週末は大江健三郎『懐かしい年への手紙』を読んで頭がグラグラしたが、『万延元年のフットボール』のときほどではなかったのは、大江の文体に多少なりと慣れたことと、こちらの方が読み易い文体で書かれていたことのせいかもしれない。万延の方がフィクション性が高く、懐かしい年の方はより私小説に近いスタイルで書かれている。

この小説の主役は書き手である作家と彼の少年時代からの導き手でもある「ギー兄さん」である。これは『万延』の蜜と鷹の関係性に近いが、「ギ―兄さん」の人物像には若干義兄(ギー兄)伊丹十三の要素も入っている気がする(小説中に伊丹をモデルにした人物は「秋山君」という形で登場するのではあるが)。

とても長い小説ではあるがそれほど中だるみもせず、終わりまで関心は持続できた。しかし物語の終盤にかけての展開は(いつも通りと言えるかもしれないが)やや急で、ついていくのに若干の抵抗感があった。
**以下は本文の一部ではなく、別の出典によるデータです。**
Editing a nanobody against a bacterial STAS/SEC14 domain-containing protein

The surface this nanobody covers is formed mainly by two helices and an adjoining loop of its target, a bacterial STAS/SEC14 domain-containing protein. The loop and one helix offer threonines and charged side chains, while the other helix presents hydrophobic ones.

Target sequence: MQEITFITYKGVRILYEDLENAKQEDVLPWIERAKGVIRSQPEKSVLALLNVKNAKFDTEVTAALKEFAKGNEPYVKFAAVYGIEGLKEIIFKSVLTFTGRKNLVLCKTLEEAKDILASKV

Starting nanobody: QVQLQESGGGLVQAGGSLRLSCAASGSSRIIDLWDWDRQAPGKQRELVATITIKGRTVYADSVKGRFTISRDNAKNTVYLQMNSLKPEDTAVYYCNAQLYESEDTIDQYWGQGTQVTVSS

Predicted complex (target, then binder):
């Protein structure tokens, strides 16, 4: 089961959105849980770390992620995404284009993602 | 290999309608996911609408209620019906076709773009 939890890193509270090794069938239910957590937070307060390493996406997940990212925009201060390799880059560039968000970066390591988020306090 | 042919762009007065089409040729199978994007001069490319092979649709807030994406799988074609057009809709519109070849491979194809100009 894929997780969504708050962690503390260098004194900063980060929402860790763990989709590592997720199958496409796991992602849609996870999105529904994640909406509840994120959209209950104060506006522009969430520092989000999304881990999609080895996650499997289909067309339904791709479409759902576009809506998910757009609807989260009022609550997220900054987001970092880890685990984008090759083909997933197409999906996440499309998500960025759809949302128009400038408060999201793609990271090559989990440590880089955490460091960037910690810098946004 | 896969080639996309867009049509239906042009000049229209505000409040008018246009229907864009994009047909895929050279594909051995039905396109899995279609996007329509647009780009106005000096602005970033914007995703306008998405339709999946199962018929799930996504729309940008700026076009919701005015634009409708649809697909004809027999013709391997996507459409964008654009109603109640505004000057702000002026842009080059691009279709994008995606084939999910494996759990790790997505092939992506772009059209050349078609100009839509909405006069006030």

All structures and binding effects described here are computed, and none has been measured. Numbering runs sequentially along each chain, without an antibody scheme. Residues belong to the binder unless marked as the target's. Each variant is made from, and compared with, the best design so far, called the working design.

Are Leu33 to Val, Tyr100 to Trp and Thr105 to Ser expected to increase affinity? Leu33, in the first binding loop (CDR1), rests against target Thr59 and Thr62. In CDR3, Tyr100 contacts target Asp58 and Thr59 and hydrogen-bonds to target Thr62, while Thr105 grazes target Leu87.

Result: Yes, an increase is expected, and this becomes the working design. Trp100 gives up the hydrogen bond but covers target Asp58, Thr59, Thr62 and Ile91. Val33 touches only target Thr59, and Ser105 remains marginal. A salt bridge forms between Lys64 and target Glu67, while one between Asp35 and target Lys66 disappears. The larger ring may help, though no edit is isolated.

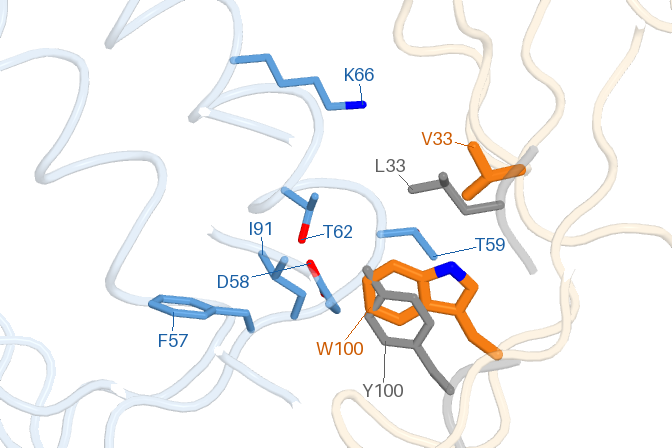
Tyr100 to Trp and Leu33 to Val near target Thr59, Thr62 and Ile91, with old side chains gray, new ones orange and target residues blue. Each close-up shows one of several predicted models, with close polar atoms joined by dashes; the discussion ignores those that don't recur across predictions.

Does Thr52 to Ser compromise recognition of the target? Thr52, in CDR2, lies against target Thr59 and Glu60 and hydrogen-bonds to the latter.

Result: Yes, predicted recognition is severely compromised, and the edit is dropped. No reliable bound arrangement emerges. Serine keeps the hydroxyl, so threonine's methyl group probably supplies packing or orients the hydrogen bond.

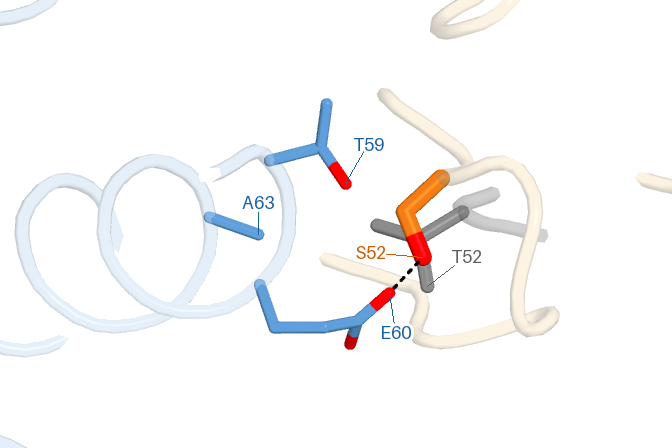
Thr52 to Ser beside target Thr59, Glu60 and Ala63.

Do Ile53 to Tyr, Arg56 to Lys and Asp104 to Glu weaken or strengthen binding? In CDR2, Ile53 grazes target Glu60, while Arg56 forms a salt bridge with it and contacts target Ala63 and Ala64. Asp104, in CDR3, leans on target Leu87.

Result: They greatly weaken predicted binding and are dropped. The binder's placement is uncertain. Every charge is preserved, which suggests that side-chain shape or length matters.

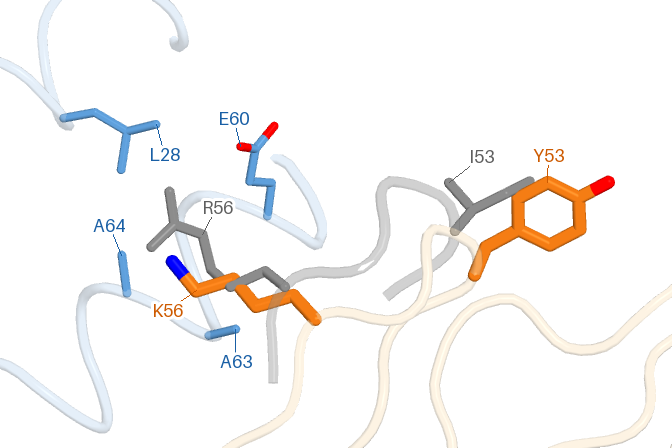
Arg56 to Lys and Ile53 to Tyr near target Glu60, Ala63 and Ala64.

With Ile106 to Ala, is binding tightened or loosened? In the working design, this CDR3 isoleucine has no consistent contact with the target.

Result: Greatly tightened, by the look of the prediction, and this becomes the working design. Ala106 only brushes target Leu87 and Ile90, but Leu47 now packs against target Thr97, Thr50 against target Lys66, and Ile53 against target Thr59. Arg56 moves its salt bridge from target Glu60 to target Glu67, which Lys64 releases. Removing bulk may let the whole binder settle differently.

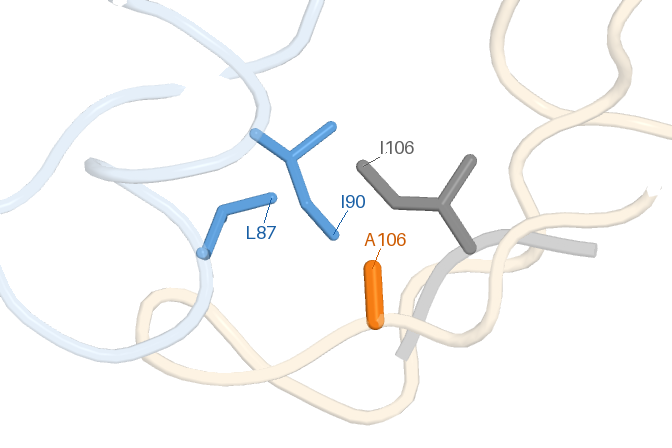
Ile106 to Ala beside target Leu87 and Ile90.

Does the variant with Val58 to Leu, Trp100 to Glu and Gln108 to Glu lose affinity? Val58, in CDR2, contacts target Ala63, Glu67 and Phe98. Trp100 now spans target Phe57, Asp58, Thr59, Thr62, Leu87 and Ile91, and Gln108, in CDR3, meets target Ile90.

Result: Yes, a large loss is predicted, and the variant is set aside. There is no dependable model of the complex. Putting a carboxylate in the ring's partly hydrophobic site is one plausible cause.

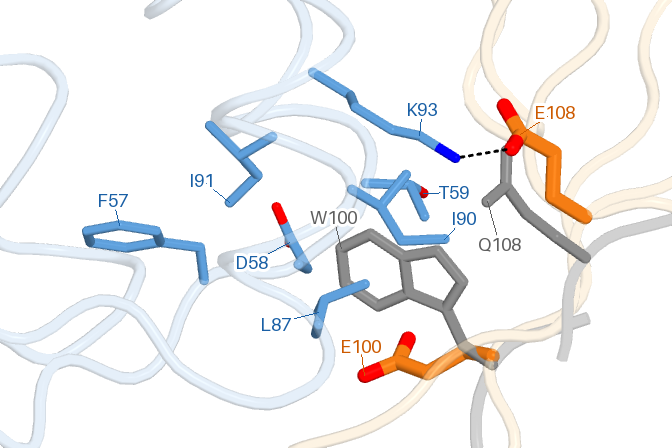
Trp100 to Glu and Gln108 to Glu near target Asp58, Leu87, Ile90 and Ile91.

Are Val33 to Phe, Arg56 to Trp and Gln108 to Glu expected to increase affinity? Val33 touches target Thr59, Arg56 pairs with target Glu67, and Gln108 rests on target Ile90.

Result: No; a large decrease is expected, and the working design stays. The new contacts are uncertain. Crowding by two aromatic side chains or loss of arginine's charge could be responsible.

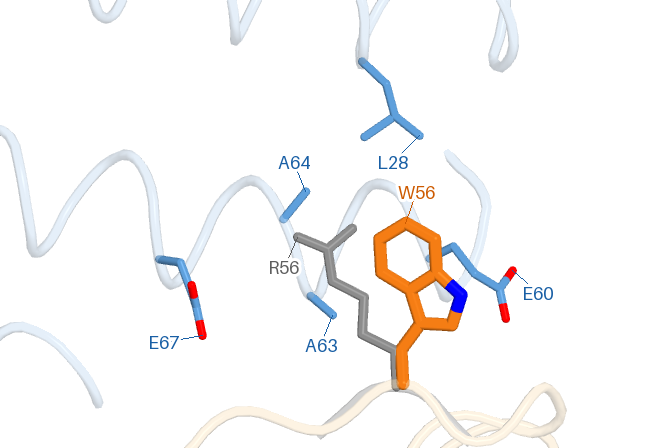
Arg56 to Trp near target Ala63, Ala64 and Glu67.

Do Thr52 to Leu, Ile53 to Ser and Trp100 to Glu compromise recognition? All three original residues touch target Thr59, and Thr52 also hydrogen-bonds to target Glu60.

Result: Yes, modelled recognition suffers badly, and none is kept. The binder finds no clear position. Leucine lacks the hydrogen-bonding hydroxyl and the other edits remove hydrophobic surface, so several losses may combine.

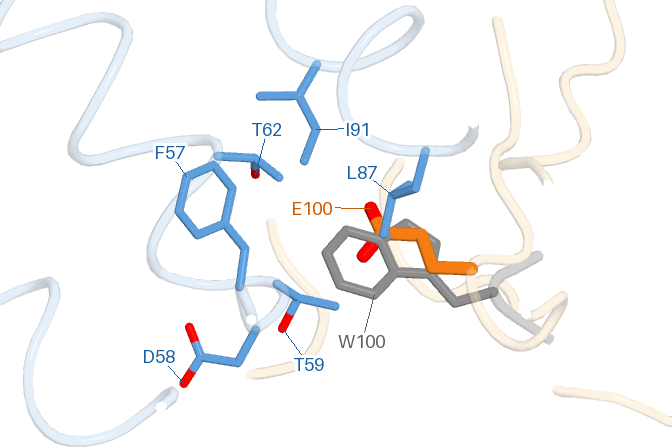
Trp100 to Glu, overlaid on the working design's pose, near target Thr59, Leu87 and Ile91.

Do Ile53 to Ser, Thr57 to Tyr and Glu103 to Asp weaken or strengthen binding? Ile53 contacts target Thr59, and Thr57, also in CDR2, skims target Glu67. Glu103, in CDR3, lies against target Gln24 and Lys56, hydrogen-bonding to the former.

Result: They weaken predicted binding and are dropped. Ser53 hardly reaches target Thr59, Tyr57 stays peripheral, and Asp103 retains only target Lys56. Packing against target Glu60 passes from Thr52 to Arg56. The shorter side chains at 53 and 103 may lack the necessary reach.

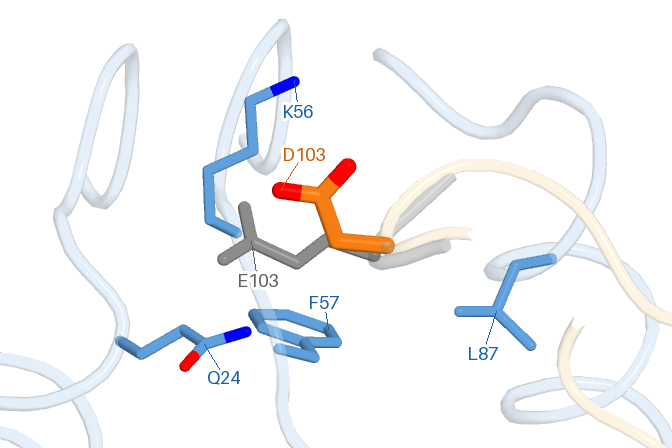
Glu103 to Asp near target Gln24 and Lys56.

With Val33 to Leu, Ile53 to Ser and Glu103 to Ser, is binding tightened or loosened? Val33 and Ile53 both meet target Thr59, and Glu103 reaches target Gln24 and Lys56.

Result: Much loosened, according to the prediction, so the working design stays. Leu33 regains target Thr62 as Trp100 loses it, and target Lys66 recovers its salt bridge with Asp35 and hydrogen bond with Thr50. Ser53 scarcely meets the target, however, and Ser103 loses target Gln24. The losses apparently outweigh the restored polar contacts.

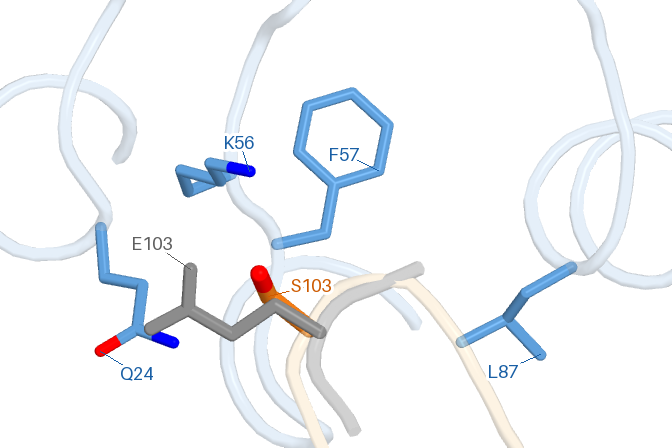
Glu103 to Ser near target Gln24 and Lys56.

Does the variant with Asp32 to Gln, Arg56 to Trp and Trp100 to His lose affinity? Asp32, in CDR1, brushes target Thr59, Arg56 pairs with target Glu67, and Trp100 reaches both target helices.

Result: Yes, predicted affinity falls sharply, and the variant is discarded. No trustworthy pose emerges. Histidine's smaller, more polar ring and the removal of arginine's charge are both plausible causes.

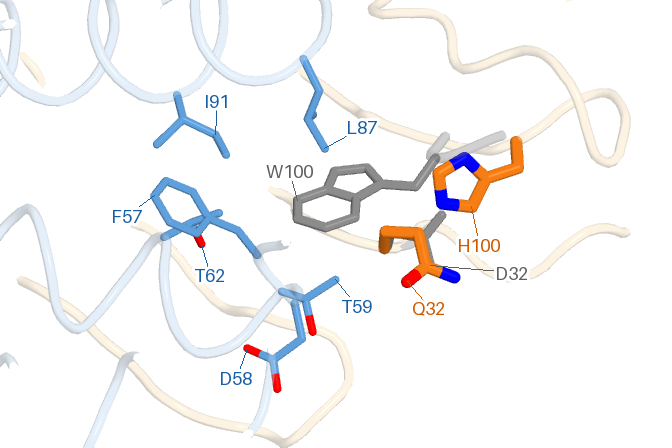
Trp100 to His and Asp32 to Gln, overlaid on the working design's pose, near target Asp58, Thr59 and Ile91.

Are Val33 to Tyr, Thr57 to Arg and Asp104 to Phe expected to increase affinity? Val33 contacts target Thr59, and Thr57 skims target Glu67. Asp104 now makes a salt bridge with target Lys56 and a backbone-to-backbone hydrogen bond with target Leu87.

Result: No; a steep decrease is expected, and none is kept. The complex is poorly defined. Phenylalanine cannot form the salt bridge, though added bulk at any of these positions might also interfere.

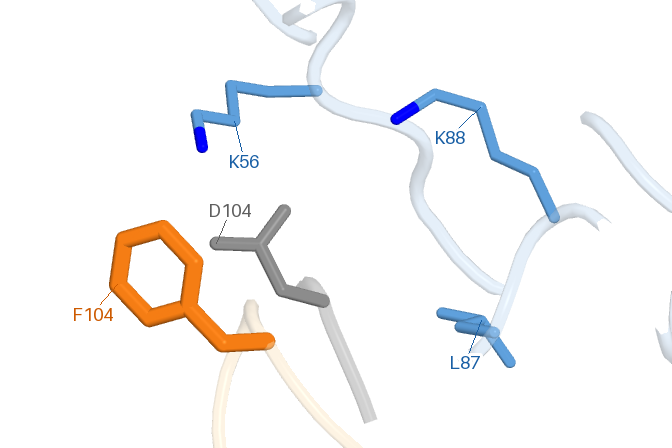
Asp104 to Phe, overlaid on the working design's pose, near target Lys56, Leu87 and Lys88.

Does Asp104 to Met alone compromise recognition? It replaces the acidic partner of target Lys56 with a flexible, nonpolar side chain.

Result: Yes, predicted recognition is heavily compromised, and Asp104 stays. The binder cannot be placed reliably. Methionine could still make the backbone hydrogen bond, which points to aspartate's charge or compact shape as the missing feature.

ダンテの『神曲』が全体を貫くモチーフに用いられているが、ちょっとピンと来なくて、フィナーレの天上の夢のような描写にも心から入っていくというのではなかった。作者も本気でそうは思えていなかったのではないか? 志賀直哉『暗夜行路』の有名なフィナーレのように、作家が身も心も没入して(入り切って)ある種の無我の境地で書ききったという印象は受けなかったのだ。そのことが読後感を感動とは壁一枚隔てた若干曖昧なものとしている。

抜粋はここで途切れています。